The book is unusual – it’s perhaps a first in New Zealand to have a former undercover officer go into such unflinching detail, so publicly. Van Leewarden doesn’t seem particularly concerned with what his former colleagues, or current serving officers, may think of his unapologetic unveiling of that time.


“If some of the attitudes make you feel uncomfortable, they should. That’s what it was like, then,” the book’s marketing paraphernalia states. Van Leewarden says the book is as much for his former colleagues as it is for himself.


“...For all the undercover agents that have come before me, and after that. Their story can never be publicly acknowledged, so it’s for them as well.”

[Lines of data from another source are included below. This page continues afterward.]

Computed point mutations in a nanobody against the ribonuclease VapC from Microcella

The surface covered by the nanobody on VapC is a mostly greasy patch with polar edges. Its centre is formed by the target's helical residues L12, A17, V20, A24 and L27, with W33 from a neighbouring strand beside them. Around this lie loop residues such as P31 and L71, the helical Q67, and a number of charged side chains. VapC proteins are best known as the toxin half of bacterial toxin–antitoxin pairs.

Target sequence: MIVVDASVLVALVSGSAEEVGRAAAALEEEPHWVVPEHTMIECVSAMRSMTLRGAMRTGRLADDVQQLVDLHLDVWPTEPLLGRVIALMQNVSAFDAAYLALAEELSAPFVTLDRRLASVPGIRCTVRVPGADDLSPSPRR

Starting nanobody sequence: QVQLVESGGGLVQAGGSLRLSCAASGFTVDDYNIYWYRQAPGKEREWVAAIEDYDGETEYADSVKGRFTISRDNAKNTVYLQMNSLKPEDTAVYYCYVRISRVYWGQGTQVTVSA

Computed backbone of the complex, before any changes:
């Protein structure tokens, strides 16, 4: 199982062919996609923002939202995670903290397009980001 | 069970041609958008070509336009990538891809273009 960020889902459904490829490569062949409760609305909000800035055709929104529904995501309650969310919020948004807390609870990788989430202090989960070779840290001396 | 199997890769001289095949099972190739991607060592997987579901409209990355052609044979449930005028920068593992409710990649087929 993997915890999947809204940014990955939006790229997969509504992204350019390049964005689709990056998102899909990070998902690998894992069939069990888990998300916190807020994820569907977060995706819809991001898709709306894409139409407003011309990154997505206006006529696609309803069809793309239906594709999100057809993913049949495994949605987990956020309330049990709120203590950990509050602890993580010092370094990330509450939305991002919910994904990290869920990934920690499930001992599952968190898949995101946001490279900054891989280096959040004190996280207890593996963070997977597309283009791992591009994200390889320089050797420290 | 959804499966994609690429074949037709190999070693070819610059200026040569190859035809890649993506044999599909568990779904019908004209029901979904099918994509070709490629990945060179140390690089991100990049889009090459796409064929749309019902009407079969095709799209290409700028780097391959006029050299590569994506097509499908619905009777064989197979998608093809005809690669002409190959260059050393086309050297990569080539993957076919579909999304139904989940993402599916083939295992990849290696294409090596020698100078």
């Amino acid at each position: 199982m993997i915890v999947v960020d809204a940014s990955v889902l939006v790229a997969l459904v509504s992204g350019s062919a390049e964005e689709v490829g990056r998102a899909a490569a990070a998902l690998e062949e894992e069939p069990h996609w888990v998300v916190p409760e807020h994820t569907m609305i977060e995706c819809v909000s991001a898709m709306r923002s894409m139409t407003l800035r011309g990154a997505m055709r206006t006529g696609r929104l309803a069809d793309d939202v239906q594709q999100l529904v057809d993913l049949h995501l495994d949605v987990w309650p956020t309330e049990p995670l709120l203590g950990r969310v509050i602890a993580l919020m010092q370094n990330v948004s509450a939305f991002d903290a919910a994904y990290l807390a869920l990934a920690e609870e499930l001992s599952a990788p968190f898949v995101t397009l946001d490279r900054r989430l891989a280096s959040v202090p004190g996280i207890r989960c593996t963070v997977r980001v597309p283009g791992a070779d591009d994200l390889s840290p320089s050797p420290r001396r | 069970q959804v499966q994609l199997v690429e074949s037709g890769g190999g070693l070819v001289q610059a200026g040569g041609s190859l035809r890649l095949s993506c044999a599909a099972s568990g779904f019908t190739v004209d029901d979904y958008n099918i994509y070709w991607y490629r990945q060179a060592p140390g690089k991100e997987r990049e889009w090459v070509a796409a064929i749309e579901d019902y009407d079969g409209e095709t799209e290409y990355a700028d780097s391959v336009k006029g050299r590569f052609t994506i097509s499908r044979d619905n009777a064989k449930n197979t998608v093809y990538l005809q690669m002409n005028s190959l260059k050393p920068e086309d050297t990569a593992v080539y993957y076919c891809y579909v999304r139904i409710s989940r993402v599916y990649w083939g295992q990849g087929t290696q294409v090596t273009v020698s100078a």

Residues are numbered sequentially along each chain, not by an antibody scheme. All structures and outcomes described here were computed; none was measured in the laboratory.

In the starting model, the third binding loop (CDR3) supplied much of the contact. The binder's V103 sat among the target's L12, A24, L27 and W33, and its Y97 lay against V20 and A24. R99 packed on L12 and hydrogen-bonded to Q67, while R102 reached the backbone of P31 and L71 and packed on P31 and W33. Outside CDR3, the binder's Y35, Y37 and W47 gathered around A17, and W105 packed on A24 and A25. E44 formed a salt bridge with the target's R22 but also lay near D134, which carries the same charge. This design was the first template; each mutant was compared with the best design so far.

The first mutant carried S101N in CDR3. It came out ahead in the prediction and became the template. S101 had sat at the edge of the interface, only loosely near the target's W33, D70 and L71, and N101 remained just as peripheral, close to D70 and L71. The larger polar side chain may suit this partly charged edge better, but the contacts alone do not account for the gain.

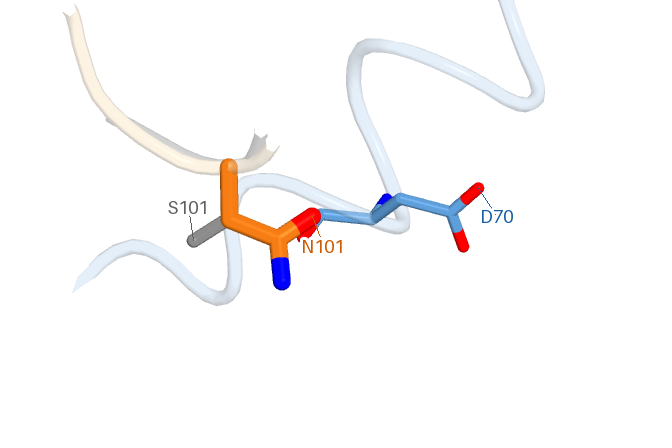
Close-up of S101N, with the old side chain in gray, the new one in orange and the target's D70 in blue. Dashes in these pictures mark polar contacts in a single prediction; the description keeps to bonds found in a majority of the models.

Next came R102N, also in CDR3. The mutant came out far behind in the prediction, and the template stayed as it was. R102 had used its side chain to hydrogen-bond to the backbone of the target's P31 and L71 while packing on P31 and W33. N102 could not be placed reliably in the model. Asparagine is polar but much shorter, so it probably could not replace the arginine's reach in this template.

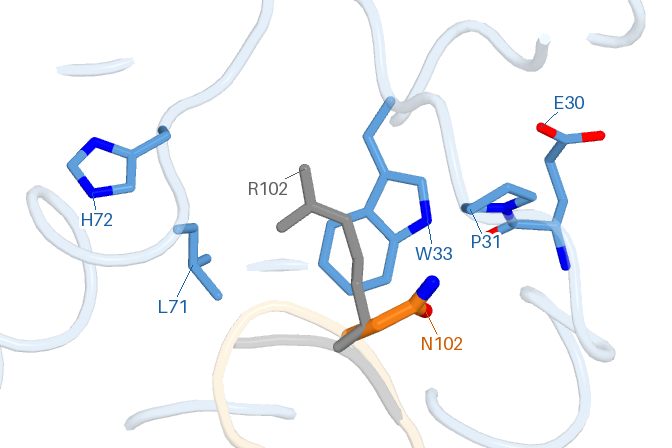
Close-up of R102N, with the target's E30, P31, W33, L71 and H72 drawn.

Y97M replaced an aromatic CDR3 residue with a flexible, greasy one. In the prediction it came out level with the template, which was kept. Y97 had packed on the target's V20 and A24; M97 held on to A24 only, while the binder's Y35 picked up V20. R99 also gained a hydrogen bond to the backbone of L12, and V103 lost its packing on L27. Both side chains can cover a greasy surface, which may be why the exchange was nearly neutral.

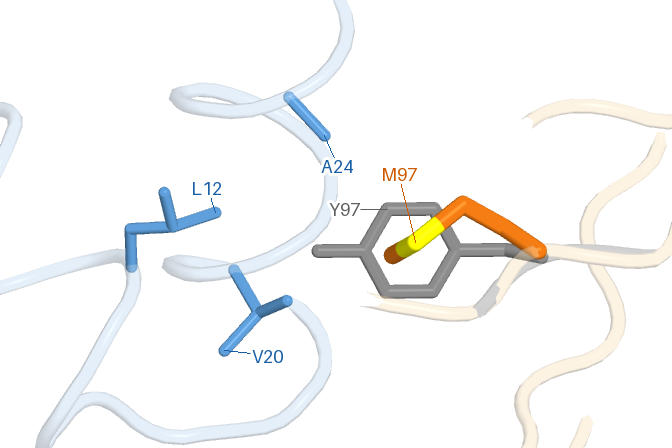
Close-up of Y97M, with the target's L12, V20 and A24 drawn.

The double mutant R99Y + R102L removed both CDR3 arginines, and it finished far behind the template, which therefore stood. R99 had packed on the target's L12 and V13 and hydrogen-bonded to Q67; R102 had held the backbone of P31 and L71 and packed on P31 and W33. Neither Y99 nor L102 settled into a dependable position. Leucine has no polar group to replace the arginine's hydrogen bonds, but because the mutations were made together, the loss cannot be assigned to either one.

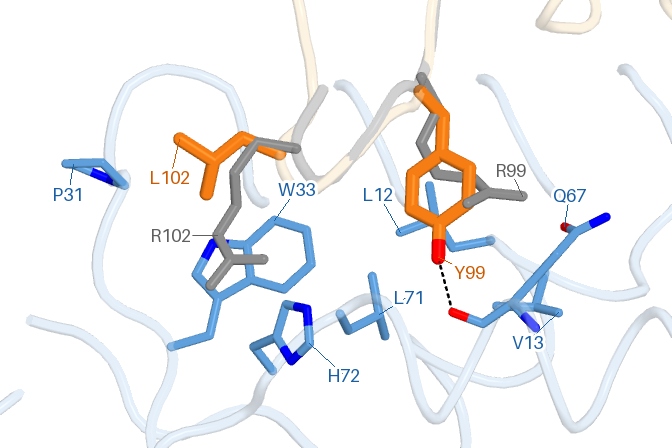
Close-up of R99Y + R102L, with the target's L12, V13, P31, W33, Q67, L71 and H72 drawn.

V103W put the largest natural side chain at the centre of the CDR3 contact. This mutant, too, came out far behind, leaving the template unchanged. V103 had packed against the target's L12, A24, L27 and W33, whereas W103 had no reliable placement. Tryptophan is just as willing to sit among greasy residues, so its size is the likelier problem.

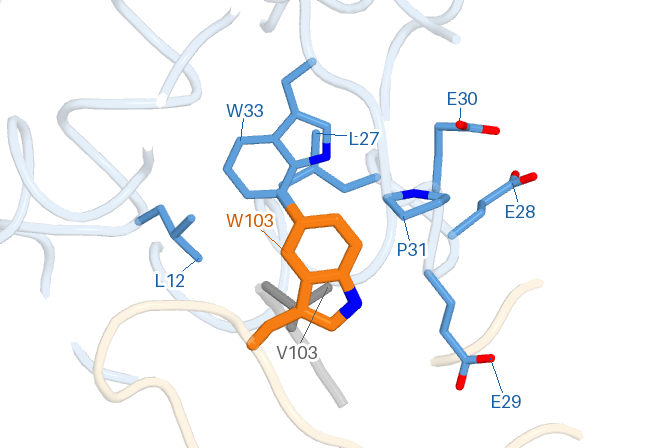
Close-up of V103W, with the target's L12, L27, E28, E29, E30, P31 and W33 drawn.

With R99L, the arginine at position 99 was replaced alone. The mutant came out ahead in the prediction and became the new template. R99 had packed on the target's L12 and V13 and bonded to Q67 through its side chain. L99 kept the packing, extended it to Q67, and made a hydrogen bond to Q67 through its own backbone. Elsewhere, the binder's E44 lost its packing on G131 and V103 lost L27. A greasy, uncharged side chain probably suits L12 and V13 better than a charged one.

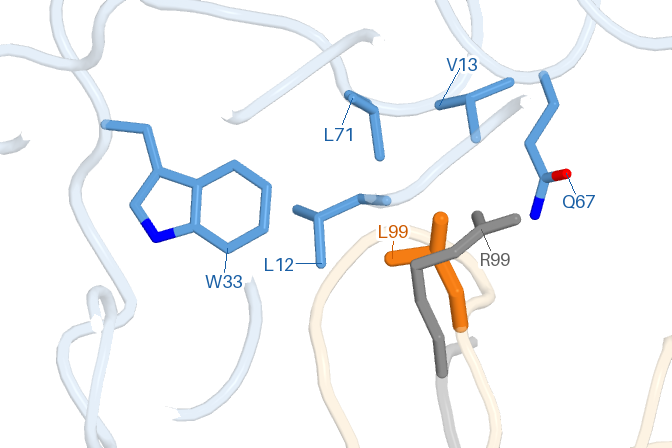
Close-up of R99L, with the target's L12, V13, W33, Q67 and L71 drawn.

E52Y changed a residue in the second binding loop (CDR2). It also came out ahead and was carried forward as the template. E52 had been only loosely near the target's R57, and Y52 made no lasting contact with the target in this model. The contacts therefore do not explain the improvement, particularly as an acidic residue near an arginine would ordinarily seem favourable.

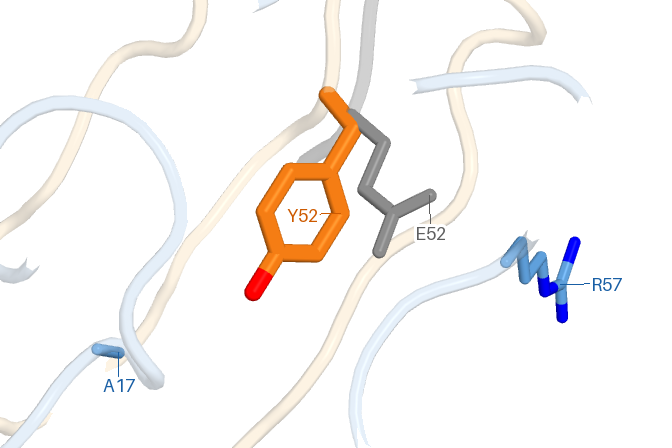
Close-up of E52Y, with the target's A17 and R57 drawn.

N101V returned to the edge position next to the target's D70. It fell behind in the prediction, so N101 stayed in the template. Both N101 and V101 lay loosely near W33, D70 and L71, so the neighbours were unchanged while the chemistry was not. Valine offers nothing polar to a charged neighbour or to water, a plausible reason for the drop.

Van Leewarden left the police under a cloud, in 1984, when a traffic stop saw him ousted from the force after allegations of assault and obstruction, of which he was convicted, and then acquitted.


He finished his law degree, travelled, and then became an international fraud investigator – a unique career path that’s taken him around the world, duelling with Russian mafia and attempting to wrangle back millions for wealthy and high profile clients. Van Leewarden likens it to hunting humans. “[You’re] there in a spy role, people not knowing what you’re doing, and it’s sort of on-the-edge type stuff.”


Years ago his story caught the eye of celebrated writer Alan Duff, author of Once Were Warriors, and the pair met. Duff thought van Leewarden’s life could be the stuff of a terrific novel that he would write himself, even going as far as travelling internationally to research locations of interest. But Duff soon realised that the story had to be told as a non-fiction, by van Leewarden himself.


“There was nobody better for it. It would have been impossible,” admits Duff. “I think one of the brutal truths of any writing is, if you lose your authenticity, you’ve got nothing.”


He supported van Leewarden through six years of writing. “Reading the manuscript and the redrafts, it was like, ‘oh my god’... He was chasing scam artists and fraudsters all around the world. The fact he could enter that criminal world as a 20-year-old – you make one slip, and you’re gone.”


Says van Leewarden: “You’re young, and your risk modulator is not that well-developed.”


He thinks friends and family will be getting their first real insight into his life back then. That they probably hadn’t quite come to grips with what he went through.


“You can’t have a good handle on it. This will be the first time people will have seen what it’s like out there. You can explain the bare facts, but it’s still hard; you can’t comprehend what it’s like unless you’re there.”


Crimetime: From undercover cop to international investigator by Mark van Leewarden. Published by Quentin Wilson Publishing, October 7, RRP $45.